ACTIVITY
From the entries below, copy every line holding the word "antibody".

Records excerpted from a collection
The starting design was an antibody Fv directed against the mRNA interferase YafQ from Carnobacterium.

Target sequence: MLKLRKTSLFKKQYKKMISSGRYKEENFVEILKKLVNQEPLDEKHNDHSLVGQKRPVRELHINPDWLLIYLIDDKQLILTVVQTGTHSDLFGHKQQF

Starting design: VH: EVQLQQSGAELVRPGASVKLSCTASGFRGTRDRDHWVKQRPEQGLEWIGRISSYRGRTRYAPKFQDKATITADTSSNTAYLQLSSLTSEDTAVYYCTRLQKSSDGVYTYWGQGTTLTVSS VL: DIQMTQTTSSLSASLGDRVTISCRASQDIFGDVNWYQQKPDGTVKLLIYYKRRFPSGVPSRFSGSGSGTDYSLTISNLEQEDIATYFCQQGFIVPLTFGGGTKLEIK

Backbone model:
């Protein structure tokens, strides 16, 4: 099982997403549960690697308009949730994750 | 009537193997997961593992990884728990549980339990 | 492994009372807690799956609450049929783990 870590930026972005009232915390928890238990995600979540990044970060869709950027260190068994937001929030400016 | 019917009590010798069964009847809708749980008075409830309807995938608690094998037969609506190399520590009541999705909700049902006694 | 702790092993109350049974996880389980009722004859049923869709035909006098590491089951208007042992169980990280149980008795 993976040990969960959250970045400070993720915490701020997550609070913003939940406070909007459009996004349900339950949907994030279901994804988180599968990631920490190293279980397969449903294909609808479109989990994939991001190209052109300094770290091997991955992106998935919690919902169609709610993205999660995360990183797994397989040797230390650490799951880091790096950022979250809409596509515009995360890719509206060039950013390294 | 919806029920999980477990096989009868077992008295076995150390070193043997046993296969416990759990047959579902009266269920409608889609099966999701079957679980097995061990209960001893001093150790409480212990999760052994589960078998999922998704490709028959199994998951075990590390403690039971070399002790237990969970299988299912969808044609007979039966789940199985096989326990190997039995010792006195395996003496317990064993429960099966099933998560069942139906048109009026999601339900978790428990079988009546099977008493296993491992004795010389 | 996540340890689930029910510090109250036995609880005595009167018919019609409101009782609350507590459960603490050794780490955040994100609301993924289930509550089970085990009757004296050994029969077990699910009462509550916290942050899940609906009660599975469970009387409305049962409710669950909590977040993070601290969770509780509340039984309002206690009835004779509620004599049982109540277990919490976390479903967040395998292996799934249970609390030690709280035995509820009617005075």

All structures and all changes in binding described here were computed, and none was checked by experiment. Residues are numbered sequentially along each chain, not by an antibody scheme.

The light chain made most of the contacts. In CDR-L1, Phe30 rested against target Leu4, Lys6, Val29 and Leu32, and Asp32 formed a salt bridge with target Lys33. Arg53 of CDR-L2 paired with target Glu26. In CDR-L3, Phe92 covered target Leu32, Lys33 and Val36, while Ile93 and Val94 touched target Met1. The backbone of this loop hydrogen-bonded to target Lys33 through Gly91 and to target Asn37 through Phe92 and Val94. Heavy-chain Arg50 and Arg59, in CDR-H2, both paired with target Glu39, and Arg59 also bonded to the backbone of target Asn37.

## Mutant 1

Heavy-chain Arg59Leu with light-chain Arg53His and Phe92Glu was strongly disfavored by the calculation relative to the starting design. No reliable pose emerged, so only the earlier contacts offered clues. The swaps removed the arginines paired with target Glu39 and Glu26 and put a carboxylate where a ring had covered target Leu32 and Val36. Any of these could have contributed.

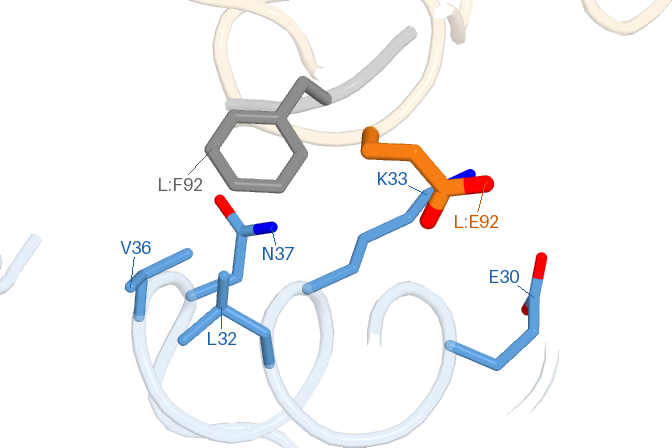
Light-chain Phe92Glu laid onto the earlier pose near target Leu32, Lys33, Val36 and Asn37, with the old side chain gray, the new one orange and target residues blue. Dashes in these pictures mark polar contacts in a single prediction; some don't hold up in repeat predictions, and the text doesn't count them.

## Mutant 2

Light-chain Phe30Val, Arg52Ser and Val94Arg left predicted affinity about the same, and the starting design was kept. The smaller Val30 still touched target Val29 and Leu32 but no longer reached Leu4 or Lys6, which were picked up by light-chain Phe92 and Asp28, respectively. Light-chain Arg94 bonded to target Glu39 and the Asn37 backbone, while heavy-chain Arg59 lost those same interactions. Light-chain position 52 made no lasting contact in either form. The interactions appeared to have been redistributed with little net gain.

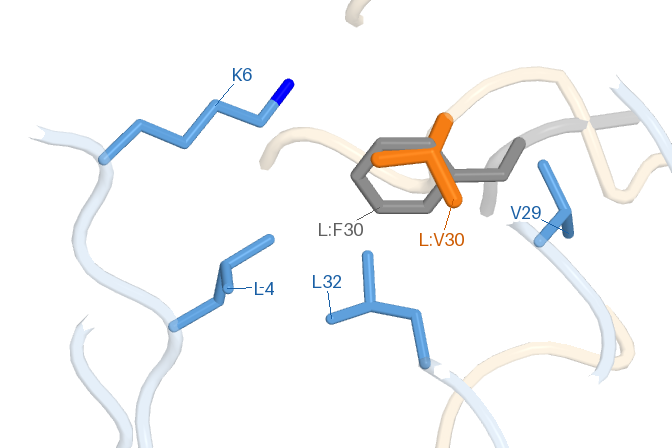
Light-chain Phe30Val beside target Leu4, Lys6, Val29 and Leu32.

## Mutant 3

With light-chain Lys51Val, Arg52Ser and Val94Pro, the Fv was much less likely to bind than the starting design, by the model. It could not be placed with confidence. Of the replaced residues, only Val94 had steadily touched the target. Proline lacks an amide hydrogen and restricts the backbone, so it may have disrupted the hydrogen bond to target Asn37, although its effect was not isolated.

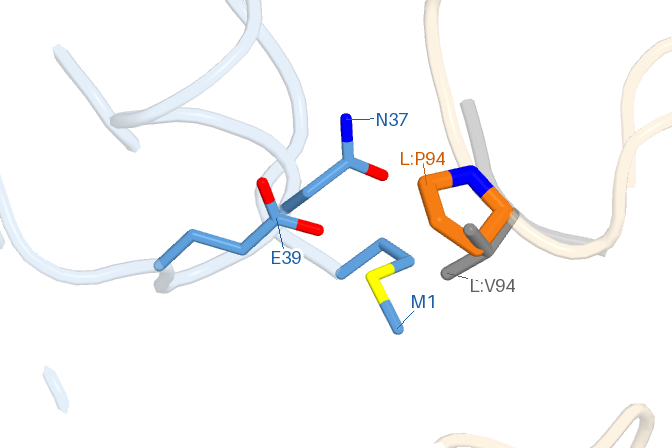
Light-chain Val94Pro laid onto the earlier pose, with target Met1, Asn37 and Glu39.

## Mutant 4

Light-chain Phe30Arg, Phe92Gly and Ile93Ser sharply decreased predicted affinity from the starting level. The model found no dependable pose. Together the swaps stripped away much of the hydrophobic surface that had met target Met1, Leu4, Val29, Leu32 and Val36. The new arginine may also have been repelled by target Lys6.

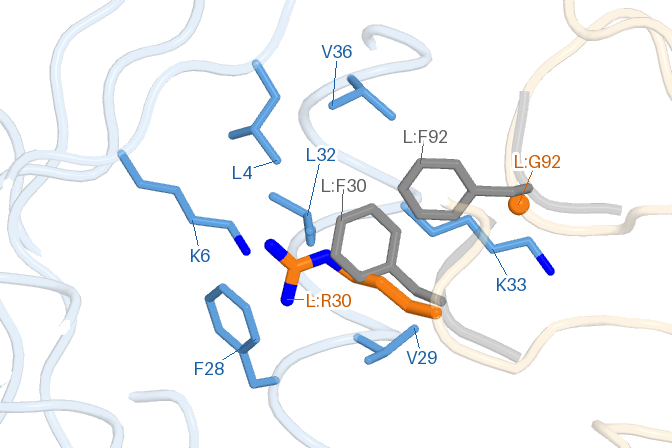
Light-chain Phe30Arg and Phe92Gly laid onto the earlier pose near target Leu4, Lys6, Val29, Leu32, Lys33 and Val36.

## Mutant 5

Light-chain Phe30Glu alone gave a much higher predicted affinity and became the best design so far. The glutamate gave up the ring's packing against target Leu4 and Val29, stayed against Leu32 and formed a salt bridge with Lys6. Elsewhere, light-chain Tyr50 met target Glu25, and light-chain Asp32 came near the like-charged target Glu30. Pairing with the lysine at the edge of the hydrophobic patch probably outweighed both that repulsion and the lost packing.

RESPONSE TO THE EXERCISE
The starting design was an antibody Fv directed against the mRNA interferase YafQ from Carnobacterium.
All structures and all changes in binding described here were computed, and none was checked by experiment. Residues are numbered sequentially along each chain, not by an antibody scheme.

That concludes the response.